Research Suggests Decreased Cancer Risk With Daily Aspirin Use

A number of studies have demonstrated the relationship between a daily aspirin regimen and a decreased incidence of some cancers, although no definitive cause-and-effect relationship has been established, nor the length of the daily aspirin treatment or the ideal dosage. The science is strong enough to warrant recommendations for daily aspirin usage from the U.S. Preventive Services Task Force.

What Cancers Might Be Prevented By Taking a Daily Aspirin?

Although there are a number of types of cancer whose incidence may be reduced by taking a daily aspirin, there are four types of cancer of the gastrointestinal system that seem to be the most greatly affected: Colon, esophagus, rectum and stomach.

Other research suggests that to a lesser extent, breast, lung, ovarian and prostate cancers may be prevented by taking an aspirin daily. The research for these cancers comes from observation of data already obtained through clinical studies on the use of daily aspirin for prevention of heart disease.

U.S. Preventive Services Task Force Recommendations for Aspirin Use to Prevent Cancer

In April 2016, the U.S. Preventive Services Task Force issued recommendations for the use of a daily aspirin regimen to help prevent both heart disease and colorectal cancer.

The USPSTF provides the strongest recommendation for the use of a daily aspirin regimen for those people in the age group of 50 to 59 years-of-age. This recommendation is graded a “B” by the USPSTF, meaning healthcare providers should offer this recommendation to their patients in that age group as it offers a “high certainty that the net benefit is moderate or there is moderate certainty that the net benefit is moderate to substantial.”

The recommended aspirin dosage is 75 mg once a day, often called low-dose aspirin or baby aspirin.

In addition to age, the USPSTF states that the people most appropriate to be considered for this have a 10 percent or greater risk of developed cardiovascular disease, are not at an increased risk for bleeding and are willing to take daily aspirin for at least ten years.

The second highest recommendation for the use of a daily aspirin regimen, receiving a grade of “C” by the USPSTF, is people between the ages of 60 to 69 years-of-age, with the same considerations of criteria as the 50 to 59 years-of-age group, and again with low-dose daily aspirin.

The “C” grade indicates that the scientific evidence supporting the use of a daily aspirin regimen is of a moderate certainty that the net benefit versus the potential risks is small and healthcare providers should recommend this only to selected patients – those that have at least a 10-year life expectancy and those who consider the potential benefits of daily aspirin over its potential harm in addition to the criteria established for 50 to 59- year-olds.

The use of daily aspirin to prevent cancer in those younger than 50 or older than 69 does not have enough scientific evidence to support recommendations for its use in these age groups, nor for the prevention of cardiovascular disease in these ages.

What Are the Potential Harms of Taking a Daily Aspirin?

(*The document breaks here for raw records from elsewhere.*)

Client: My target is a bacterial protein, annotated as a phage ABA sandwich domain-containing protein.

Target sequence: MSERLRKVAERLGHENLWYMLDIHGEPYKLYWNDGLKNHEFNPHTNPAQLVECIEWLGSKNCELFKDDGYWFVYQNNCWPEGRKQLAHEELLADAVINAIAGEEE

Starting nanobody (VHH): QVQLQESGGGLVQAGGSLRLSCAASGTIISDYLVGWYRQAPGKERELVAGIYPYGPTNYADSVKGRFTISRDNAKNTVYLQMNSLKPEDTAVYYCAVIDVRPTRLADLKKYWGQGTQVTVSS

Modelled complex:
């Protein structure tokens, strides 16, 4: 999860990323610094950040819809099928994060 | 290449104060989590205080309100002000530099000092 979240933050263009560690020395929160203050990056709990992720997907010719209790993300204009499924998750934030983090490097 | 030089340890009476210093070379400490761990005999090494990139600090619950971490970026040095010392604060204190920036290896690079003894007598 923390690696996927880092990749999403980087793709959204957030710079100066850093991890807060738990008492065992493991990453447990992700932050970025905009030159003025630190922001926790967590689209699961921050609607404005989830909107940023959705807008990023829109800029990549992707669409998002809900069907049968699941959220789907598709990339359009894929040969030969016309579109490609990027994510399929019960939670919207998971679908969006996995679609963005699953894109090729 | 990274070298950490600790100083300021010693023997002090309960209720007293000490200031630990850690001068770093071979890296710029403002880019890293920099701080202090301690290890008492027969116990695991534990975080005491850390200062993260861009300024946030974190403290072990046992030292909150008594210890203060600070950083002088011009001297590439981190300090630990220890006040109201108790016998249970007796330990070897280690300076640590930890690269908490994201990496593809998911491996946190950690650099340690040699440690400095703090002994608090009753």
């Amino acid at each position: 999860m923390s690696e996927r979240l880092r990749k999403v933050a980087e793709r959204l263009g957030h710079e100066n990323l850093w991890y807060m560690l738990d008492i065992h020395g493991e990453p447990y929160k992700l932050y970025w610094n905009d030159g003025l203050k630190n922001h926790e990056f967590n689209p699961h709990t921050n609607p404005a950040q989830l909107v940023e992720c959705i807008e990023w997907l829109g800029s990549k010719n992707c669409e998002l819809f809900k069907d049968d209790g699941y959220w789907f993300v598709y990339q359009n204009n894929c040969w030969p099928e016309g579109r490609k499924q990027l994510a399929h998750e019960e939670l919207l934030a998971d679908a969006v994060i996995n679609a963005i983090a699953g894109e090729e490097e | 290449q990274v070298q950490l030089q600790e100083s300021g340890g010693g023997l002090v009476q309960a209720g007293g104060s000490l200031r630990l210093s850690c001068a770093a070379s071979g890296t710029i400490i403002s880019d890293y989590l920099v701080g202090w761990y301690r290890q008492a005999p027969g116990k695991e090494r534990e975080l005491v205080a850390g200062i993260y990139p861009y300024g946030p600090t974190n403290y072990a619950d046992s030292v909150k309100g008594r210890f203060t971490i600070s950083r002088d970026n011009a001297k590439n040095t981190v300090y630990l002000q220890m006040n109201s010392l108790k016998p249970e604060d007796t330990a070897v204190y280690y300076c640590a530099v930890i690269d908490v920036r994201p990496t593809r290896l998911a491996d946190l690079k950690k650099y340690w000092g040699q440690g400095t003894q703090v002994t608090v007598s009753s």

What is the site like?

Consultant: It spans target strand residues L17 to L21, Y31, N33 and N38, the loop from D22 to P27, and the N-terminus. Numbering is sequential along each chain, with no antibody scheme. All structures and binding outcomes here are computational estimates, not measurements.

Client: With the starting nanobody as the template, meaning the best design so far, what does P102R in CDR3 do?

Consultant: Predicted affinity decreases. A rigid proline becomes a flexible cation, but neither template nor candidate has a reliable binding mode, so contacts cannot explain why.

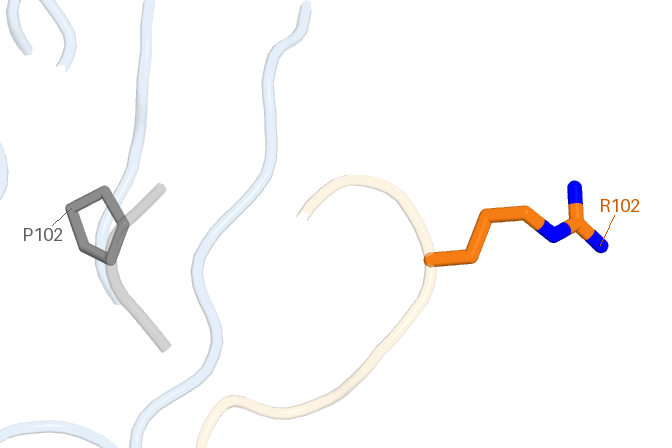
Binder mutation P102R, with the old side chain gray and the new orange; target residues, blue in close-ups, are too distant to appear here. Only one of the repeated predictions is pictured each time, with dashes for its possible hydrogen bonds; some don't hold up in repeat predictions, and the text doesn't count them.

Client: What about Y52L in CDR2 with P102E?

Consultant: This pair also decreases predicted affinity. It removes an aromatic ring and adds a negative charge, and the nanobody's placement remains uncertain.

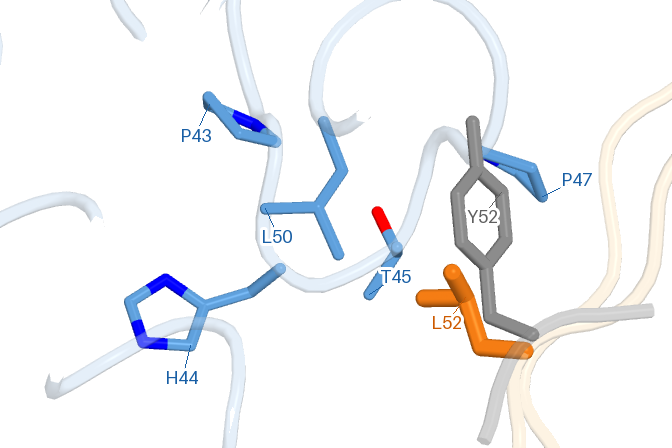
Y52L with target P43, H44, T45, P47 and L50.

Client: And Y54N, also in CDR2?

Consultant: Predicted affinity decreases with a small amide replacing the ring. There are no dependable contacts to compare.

While a daily low-dose aspirin is sometimes recommended by healthcare providers as a prevention for stroke, the benefit there comes from the prevention potential for a stroke caused by blockage of a blood vessel in the brain. Because aspirin thins the blood, its use in the prevention of this type of a stroke is useful.

However, in the event of a hemorrhagic stroke, where a blood vessel bursts in the brain, the use of daily aspirin can lead to more bleeding in this type of stroke than not having the blood-thinning properties of aspirin in your body.

Aspirin also has the potential to lead to bleeding in the gastrointestinal tract that in some instances could lead to death.

Individuals who are taking any one of a number of prescription medications such as Coumadin (warfarin), heparin, Xarelto, Eliquis or any of the other medications used in the prevention of blood clots should not take aspirin unless specifically directed to by the prescriber of their medication. Daily aspirin use also has the potential to interact with other prescription and over-the-counter medications as well.

Due to these and other potential complications, individuals should talk to their healthcare providers before starting a daily aspirin regimen. The temptation may be there to go ahead and self-medicate because aspirin is an over-the-counter drug, not requiring a prescription for use, but the potential for harm is always there, necessitating the need to first discuss with your healthcare provider.

No substance, whether over-the-counter, natural or organic, is without the potential for harm if used incorrectly, excessively, or without becoming aware of the risks involved. Aspirin, though an old drug that comes from a natural source, the bark of a willow tree, has a number of positive uses, but as noted here, is not without its own risks.

Caveat: This article is informational in nature and not intended to be used to replace or used instead of advice from a healthcare professional.